We anticipate obtaining LEED Silver certification for our headquarters soon. We earned a Fitwel Certification 2-Star rating for our leadership in health-promoting design and management that support the physical, mental and social health of the building’s occupants, which include:

  • An indoor air quality policy that includes increased circulation and a tobacco/smoke-free environment;
  • Walkability and proximity to community amenities, as well as multiple transit opportunities for building occupants;
  • Outdoor amenities including walking trails and a restorative garden;
  • Workspaces with abundant natural daylight, views of nature and active workstations;
  • Collaborative shared spaces and personal health breakout rooms;
  • Design strategies promoting physical activity through signage, accessible and inviting stairways and an on-site fitness center;
  • Informative health programs for building occupants;
  • A comprehensive emergency preparedness plan.

Tell us more about Duke’s green bond offerings.

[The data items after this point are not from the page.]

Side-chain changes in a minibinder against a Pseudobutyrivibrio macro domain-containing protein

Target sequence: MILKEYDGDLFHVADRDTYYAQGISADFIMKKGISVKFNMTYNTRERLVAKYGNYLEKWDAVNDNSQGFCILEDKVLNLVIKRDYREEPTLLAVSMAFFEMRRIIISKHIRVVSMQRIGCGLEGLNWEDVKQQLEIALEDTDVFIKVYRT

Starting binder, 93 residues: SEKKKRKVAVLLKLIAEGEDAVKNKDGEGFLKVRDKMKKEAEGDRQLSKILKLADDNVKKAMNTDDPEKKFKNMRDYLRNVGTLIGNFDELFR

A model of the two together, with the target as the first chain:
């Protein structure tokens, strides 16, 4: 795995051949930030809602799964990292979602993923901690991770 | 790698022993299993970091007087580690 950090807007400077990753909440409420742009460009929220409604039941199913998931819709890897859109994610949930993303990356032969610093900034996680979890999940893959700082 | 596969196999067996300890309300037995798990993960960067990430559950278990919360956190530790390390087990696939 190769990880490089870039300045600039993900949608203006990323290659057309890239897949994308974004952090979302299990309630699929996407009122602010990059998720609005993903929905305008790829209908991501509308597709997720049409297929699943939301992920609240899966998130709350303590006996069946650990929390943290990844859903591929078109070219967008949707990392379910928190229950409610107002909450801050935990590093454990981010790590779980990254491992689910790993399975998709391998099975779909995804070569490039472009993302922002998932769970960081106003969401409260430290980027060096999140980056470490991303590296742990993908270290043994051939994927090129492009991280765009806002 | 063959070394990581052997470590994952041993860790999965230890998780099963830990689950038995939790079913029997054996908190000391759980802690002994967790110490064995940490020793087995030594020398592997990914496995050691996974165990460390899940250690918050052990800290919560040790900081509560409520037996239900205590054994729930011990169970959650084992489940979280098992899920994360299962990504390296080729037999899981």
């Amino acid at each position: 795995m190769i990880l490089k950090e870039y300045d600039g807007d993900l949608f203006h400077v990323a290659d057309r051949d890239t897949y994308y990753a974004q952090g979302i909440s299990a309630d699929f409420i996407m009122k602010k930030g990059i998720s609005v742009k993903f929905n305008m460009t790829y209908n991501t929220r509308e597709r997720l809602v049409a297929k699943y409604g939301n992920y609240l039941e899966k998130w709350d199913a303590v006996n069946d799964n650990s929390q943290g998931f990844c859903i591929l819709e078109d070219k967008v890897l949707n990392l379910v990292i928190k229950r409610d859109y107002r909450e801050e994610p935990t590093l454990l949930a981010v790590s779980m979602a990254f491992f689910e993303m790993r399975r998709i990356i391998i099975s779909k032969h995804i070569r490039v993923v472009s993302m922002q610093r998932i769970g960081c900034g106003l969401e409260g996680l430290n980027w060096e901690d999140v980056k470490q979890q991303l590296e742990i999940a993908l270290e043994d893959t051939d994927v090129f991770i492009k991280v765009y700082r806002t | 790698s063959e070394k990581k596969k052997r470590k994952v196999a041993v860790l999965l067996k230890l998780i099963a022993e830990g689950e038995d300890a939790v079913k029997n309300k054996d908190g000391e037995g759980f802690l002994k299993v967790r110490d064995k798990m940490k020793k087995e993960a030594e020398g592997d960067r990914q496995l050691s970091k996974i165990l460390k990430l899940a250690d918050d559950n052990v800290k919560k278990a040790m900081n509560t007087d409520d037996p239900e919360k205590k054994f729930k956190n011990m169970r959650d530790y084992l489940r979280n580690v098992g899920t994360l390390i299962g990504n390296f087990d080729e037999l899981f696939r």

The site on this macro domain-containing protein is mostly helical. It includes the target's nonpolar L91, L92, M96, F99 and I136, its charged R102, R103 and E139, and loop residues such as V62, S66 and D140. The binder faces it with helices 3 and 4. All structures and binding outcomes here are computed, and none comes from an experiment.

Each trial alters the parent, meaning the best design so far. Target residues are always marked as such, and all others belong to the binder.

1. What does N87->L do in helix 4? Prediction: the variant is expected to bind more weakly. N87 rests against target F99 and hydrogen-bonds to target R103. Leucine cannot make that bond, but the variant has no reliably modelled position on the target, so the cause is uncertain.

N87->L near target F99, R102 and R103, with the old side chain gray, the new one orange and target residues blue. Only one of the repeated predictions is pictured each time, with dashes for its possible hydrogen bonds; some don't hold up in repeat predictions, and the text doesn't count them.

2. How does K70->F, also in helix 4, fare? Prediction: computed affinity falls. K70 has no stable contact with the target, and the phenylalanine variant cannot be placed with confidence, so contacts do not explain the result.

Basore: Duke Realty became the first industrial real estate investment trust to source funds solely for environmentally friendly development in the U.S., with the issuance of a $400 million green bond in 2019. In total, we have completed approximately $1.35 billion in green bond offerings which we will invest entirely in green projects.

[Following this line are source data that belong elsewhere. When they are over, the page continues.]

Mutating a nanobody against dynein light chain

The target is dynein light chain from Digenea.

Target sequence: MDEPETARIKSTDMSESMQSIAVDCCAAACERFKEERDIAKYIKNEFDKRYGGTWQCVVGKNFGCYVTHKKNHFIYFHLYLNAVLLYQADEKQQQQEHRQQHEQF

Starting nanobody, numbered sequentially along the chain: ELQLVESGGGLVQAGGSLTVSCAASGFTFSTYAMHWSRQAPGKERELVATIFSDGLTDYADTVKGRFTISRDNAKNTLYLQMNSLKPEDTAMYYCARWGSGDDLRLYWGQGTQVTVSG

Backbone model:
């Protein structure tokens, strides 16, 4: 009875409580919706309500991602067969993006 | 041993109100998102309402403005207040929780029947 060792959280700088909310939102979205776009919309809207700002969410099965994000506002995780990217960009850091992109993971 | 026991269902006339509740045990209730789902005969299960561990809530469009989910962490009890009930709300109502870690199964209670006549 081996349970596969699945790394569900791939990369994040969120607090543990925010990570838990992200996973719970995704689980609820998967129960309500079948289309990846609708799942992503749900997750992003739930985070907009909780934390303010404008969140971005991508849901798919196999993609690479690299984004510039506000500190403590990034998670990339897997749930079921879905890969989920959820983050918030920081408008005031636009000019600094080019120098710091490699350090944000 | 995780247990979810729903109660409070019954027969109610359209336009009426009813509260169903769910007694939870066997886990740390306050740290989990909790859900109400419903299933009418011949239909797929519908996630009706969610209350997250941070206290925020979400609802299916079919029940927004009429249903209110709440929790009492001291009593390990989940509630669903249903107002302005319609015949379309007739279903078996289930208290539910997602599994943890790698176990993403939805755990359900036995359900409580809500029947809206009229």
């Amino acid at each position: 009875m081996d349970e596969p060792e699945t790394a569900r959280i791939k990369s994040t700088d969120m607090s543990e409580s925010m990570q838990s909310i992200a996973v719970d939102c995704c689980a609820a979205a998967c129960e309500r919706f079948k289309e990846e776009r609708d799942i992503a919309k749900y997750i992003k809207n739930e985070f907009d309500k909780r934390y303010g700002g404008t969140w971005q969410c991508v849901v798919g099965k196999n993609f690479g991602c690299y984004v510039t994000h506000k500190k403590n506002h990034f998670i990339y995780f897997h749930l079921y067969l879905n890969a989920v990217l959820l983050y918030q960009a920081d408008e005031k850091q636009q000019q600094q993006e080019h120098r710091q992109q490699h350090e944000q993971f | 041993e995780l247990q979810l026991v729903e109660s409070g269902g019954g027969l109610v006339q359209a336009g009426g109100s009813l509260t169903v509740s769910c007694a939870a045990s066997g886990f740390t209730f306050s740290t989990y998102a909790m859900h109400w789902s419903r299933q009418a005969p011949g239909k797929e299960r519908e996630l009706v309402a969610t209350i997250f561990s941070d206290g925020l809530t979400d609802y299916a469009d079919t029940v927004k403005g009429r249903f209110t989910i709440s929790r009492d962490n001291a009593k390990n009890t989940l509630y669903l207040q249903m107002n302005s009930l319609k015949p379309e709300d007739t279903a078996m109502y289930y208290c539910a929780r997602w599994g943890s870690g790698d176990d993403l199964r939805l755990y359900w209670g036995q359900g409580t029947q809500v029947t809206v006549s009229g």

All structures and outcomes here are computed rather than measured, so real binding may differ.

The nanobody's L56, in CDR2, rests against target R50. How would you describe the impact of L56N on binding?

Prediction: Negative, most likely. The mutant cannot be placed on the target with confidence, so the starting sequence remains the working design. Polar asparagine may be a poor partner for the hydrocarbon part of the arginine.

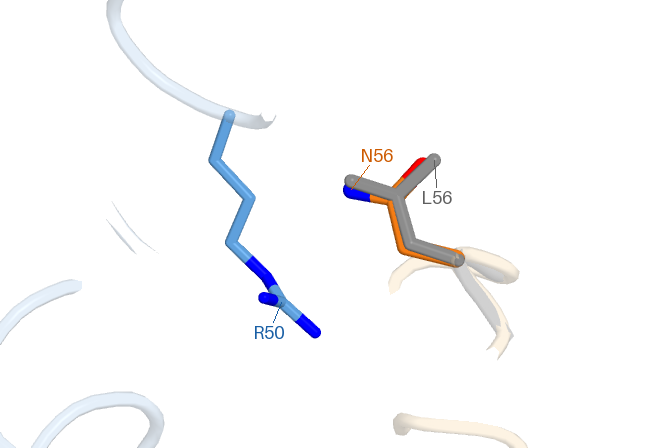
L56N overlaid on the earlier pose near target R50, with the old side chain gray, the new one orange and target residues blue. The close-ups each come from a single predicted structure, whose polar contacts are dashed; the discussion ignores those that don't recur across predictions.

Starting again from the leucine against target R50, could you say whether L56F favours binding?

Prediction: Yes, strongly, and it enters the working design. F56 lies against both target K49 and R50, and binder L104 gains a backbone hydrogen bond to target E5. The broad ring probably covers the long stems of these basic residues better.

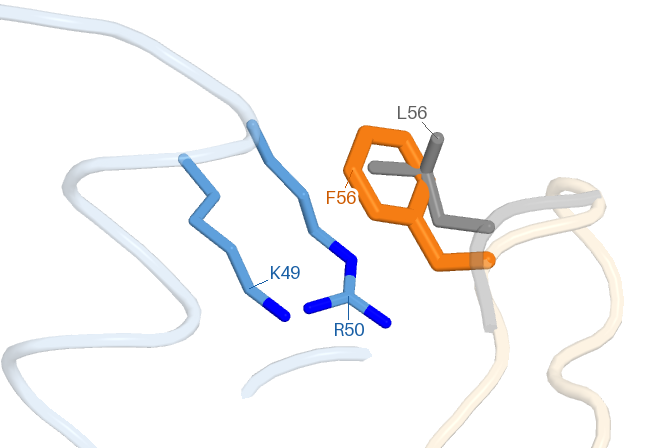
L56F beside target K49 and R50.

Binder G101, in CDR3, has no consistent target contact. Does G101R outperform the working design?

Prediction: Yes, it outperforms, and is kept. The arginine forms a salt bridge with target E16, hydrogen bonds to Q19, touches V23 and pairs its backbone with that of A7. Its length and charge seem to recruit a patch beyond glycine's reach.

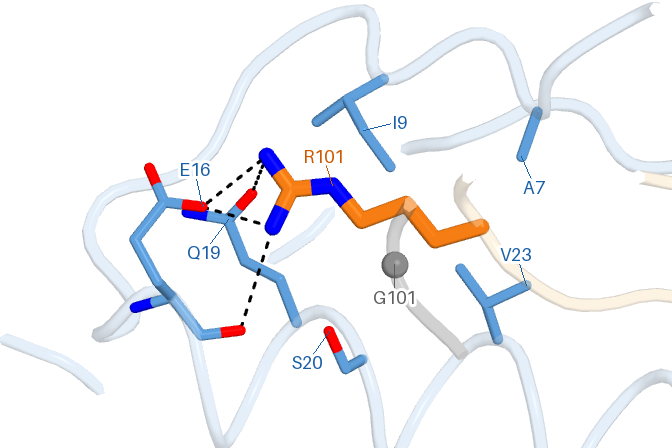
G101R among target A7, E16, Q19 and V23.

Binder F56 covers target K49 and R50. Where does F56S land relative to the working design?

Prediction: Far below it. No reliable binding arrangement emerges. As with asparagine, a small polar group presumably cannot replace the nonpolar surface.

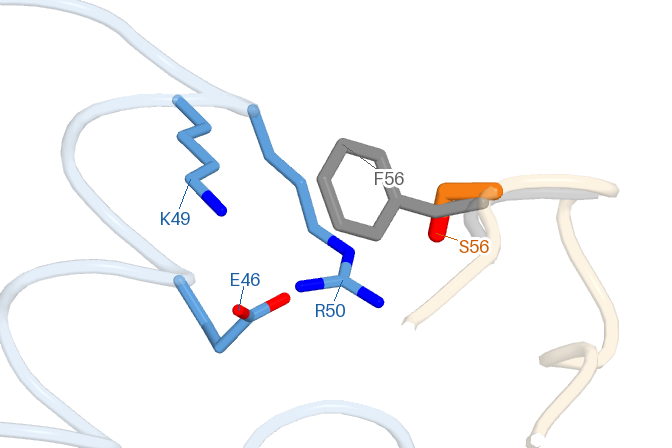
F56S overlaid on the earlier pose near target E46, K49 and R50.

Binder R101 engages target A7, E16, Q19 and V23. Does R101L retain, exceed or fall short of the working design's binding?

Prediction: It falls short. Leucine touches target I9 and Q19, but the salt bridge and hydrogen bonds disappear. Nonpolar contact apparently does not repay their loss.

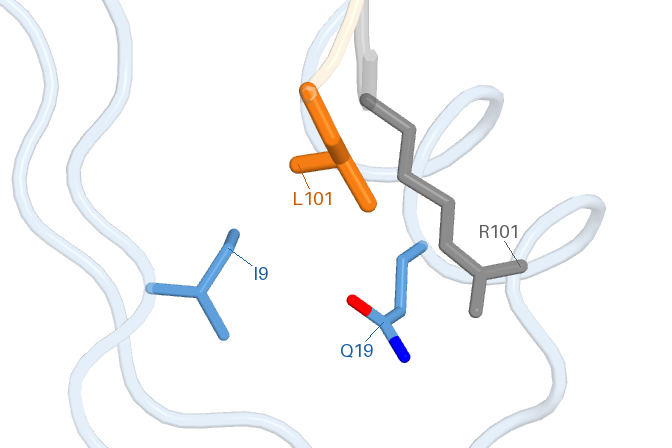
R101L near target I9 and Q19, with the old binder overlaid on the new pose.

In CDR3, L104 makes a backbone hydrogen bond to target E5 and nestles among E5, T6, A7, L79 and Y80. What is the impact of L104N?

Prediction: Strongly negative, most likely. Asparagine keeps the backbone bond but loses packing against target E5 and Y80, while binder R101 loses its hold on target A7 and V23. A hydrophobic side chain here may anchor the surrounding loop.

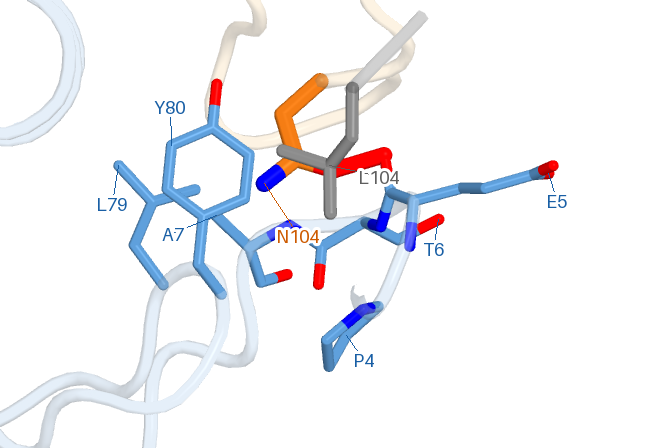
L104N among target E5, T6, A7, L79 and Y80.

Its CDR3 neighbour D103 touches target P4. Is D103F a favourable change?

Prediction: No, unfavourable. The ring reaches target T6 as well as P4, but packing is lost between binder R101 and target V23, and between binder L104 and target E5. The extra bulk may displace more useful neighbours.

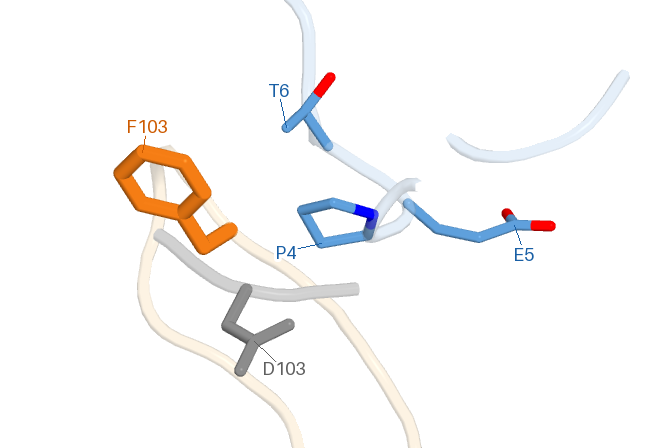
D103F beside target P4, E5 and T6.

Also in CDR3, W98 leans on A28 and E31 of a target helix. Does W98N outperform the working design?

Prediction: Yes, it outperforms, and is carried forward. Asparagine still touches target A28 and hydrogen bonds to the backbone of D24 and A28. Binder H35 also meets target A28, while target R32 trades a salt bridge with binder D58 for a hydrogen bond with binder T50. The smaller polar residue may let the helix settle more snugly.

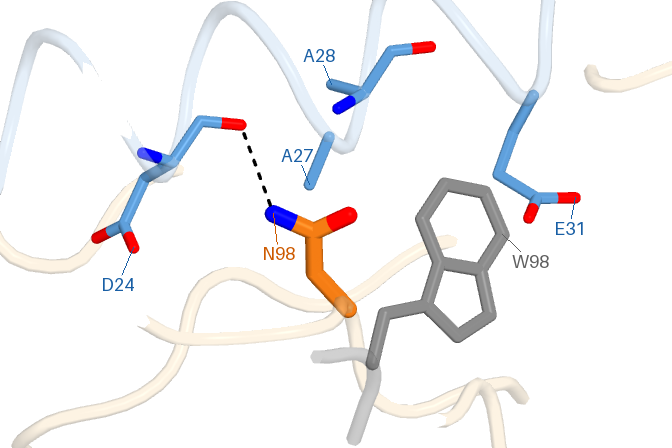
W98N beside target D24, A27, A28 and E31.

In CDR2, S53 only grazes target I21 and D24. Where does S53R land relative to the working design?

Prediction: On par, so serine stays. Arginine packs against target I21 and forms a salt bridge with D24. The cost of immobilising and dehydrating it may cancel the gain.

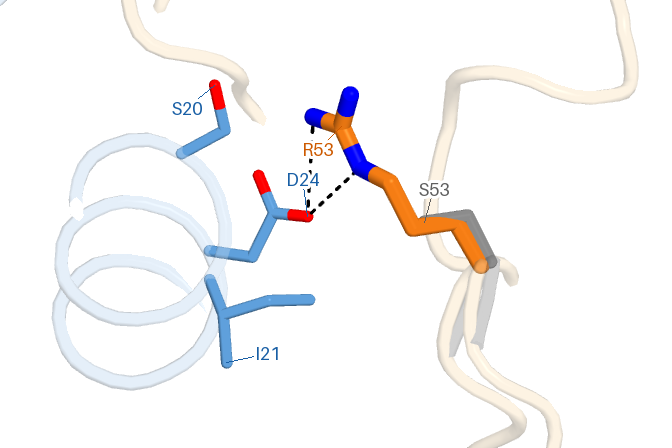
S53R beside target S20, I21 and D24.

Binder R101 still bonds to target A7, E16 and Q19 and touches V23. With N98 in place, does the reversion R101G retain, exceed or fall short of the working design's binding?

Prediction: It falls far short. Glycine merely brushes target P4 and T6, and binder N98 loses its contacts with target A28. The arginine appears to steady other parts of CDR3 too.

We issued two green bonds in 2021, including an issuance of $500 million of senior unsecured notes in November 2021 and an issuance of $450 million of senior unsecured notes in January 2021. The net proceeds from these offerings will be used to finance future or refinance recently completed “eligible green projects.” These projects may include green buildings, energy-efficiency projects, sustainable water and wastewater management systems, renewable energy projects, clean transportation solutions, and pollution prevention and control.

What’s ahead for Duke Realty in 2022?

Basore: We will continue to focus on the coastal tier-one markets, while keeping an eye on infill opportunities. Our leasing prospects and development pipeline are very robust, and we are optimistic about continued new development starts.

At Duke Realty, we realize the impact we have on the communities we serve and the world in which we live. Duke Realty is committed to thoughtful, sustainable practices—environmental stewardship, social responsibility and responsible corporate governance. This will remain our focus.